[ACTIVITY]: Narrow the data below down to the lines containing "Amino".

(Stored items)

########################################

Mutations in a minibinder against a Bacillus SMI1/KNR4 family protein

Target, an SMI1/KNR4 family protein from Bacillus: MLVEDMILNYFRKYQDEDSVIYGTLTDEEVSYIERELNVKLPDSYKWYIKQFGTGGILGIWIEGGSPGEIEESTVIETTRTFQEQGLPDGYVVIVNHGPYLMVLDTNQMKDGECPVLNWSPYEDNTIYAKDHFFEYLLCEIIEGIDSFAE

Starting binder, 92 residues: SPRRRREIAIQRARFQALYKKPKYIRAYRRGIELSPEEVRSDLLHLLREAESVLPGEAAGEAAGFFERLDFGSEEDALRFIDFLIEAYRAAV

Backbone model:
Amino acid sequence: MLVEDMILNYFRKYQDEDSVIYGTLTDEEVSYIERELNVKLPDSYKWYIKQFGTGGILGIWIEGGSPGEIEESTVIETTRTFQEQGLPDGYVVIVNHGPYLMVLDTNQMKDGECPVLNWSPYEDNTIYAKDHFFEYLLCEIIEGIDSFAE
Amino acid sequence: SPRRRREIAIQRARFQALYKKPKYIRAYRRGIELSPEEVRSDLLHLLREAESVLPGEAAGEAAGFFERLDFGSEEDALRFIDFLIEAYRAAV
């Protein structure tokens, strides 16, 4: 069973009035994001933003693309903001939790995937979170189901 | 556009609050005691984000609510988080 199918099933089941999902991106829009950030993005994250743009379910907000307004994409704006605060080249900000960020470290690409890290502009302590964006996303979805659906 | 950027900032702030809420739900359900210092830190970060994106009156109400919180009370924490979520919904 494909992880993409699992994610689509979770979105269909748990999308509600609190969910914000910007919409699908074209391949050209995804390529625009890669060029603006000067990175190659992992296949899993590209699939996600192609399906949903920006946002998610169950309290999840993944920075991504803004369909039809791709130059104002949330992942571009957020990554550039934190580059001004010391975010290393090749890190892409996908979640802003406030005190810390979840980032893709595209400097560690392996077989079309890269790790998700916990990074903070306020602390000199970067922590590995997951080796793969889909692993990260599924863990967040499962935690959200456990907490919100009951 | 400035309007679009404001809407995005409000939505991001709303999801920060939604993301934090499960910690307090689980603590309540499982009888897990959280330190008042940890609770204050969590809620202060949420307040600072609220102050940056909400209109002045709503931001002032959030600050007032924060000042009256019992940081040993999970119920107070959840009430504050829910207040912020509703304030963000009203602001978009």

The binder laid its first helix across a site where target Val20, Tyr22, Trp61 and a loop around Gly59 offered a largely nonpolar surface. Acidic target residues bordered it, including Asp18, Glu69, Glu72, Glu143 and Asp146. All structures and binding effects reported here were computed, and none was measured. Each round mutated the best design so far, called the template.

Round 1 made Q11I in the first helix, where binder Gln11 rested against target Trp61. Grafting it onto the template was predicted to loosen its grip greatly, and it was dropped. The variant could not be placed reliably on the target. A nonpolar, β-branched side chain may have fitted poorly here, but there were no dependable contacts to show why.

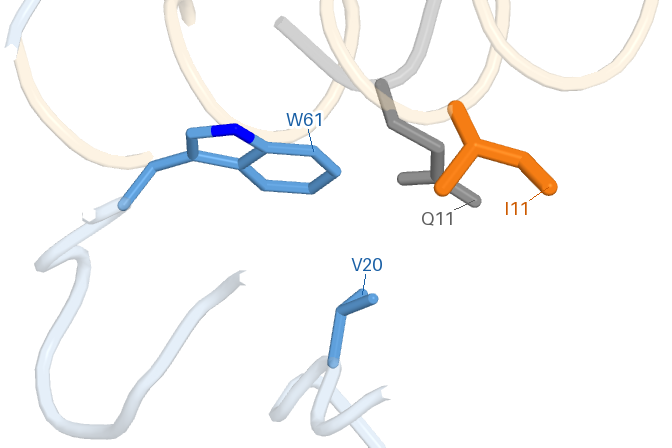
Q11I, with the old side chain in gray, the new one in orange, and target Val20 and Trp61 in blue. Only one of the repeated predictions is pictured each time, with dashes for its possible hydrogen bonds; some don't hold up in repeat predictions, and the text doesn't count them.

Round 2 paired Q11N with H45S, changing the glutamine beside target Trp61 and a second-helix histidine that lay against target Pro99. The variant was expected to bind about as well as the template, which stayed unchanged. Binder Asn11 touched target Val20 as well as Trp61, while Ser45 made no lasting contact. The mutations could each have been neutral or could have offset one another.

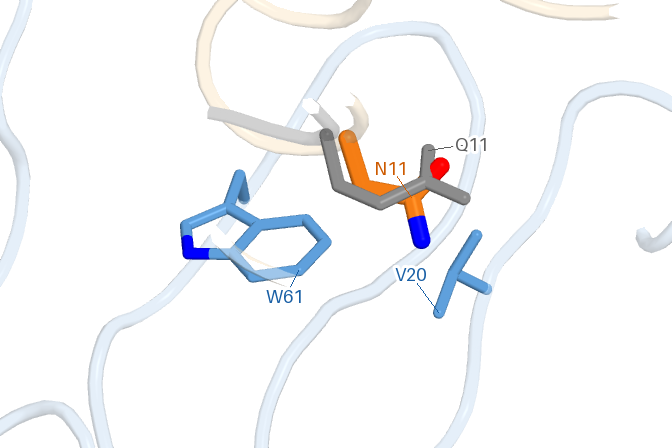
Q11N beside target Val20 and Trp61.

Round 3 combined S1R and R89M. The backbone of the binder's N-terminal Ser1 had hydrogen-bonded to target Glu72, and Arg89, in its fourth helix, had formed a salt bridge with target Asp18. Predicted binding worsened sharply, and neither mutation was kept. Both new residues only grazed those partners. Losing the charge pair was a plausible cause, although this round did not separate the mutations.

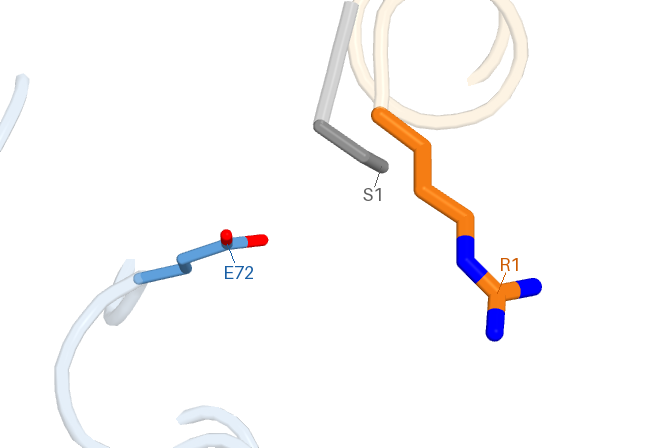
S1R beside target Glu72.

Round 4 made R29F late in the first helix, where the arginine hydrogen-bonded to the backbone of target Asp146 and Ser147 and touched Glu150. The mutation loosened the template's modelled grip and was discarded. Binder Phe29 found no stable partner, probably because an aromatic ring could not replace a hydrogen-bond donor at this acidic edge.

########################################

[RESPONSE FOR THIS EXERCISE]:
Amino acid sequence: MLVEDMILNYFRKYQDEDSVIYGTLTDEEVSYIERELNVKLPDSYKWYIKQFGTGGILGIWIEGGSPGEIEESTVIETTRTFQEQGLPDGYVVIVNHGPYLMVLDTNQMKDGECPVLNWSPYEDNTIYAKDHFFEYLLCEIIEGIDSFAE
Amino acid sequence: SPRRRREIAIQRARFQALYKKPKYIRAYRRGIELSPEEVRSDLLHLLREAESVLPGEAAGEAAGFFERLDFGSEEDALRFIDFLIEAYRAAV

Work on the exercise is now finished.